(Entries taken from a collection)
○ ○ ○ ○

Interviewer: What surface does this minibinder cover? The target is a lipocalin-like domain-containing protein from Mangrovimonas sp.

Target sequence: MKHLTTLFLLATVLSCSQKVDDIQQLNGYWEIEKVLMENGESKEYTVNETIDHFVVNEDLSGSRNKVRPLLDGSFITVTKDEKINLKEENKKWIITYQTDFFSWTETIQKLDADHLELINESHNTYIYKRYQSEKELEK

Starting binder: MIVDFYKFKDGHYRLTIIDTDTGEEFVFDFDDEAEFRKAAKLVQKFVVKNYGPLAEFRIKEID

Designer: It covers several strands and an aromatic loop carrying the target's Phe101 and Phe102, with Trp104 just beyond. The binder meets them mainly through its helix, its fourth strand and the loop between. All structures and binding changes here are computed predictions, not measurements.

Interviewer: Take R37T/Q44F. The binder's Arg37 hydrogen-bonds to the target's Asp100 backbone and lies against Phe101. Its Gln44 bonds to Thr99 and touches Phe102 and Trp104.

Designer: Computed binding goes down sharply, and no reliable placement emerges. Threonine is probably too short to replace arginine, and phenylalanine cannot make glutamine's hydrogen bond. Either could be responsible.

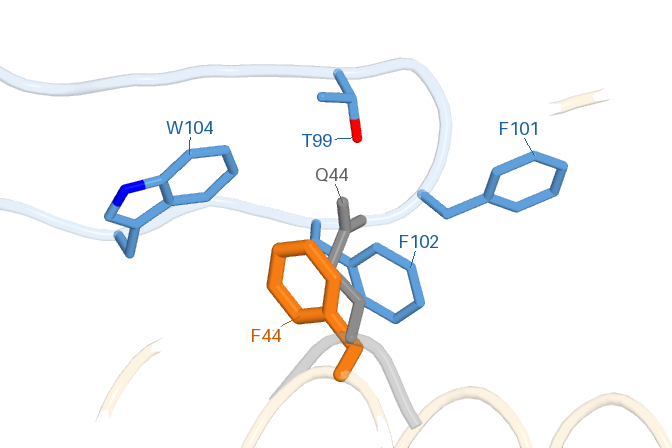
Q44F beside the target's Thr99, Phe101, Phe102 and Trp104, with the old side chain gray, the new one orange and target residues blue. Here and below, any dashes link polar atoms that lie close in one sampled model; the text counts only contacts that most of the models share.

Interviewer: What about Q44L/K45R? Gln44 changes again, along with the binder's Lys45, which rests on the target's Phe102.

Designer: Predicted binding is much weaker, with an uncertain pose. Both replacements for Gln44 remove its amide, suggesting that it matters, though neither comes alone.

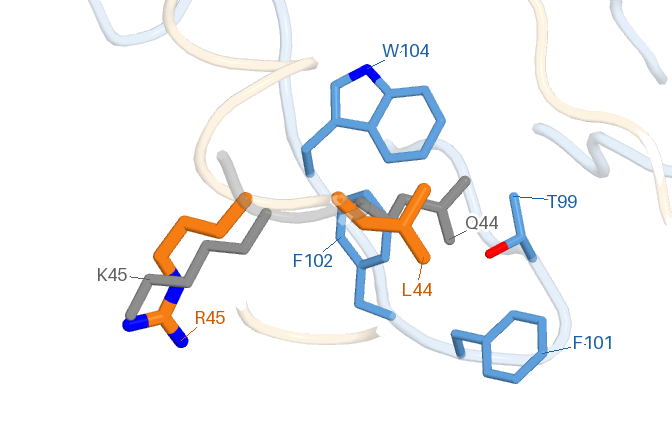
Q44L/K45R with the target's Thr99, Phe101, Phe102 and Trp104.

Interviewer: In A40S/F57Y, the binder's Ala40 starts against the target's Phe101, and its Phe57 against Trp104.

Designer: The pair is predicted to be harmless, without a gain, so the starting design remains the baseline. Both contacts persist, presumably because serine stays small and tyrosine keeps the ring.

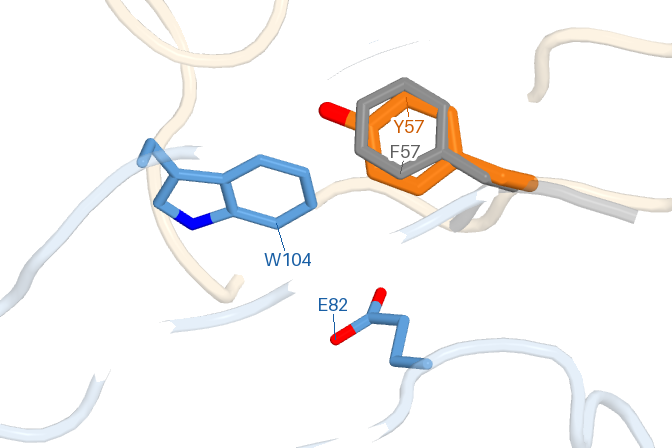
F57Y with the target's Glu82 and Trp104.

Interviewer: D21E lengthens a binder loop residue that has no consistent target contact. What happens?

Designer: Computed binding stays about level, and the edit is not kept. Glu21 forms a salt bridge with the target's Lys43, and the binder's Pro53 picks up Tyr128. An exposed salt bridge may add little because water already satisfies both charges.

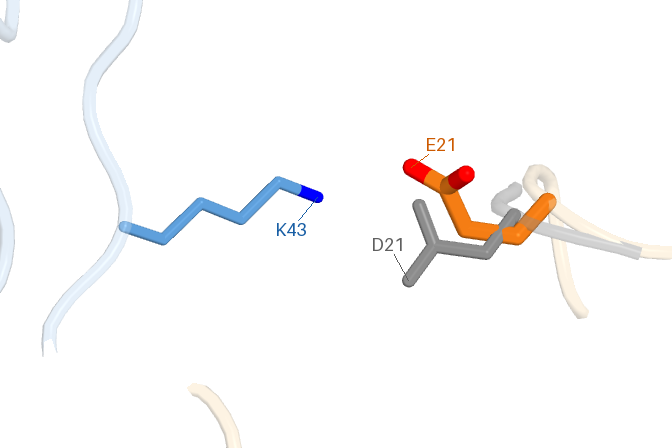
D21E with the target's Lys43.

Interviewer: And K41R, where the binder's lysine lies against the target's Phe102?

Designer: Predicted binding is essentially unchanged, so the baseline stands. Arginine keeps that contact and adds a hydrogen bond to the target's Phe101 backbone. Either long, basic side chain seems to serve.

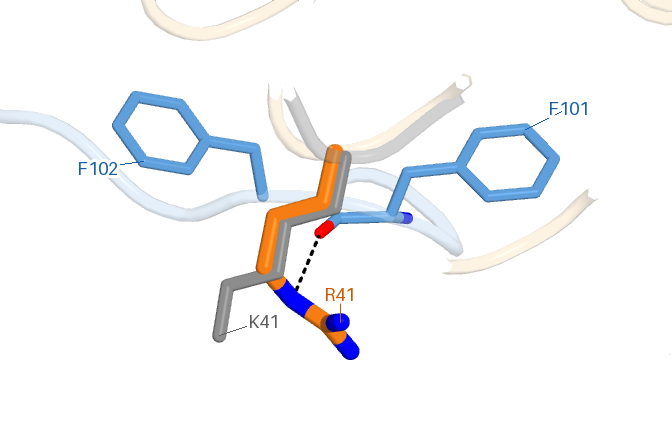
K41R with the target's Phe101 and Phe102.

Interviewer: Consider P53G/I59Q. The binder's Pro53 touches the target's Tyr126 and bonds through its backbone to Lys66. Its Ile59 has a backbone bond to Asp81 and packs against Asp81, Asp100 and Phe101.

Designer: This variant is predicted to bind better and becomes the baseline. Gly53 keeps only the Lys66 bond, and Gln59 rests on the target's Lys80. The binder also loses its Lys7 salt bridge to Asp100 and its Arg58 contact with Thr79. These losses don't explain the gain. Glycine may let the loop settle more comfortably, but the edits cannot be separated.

○ ○ ○ ○

What to produce ->
Using the data above, transcribe exactly the lines between those containing "Designer: Predicted binding is much" and "Q44L/K45R with the", inclusive, and leave every picture behind.

Written response ->
Designer: Predicted binding is much weaker, with an uncertain pose. Both replacements for Gln44 remove its amide, suggesting that it matters, though neither comes alone.

Q44L/K45R with the target's Thr99, Phe101, Phe102 and Trp104.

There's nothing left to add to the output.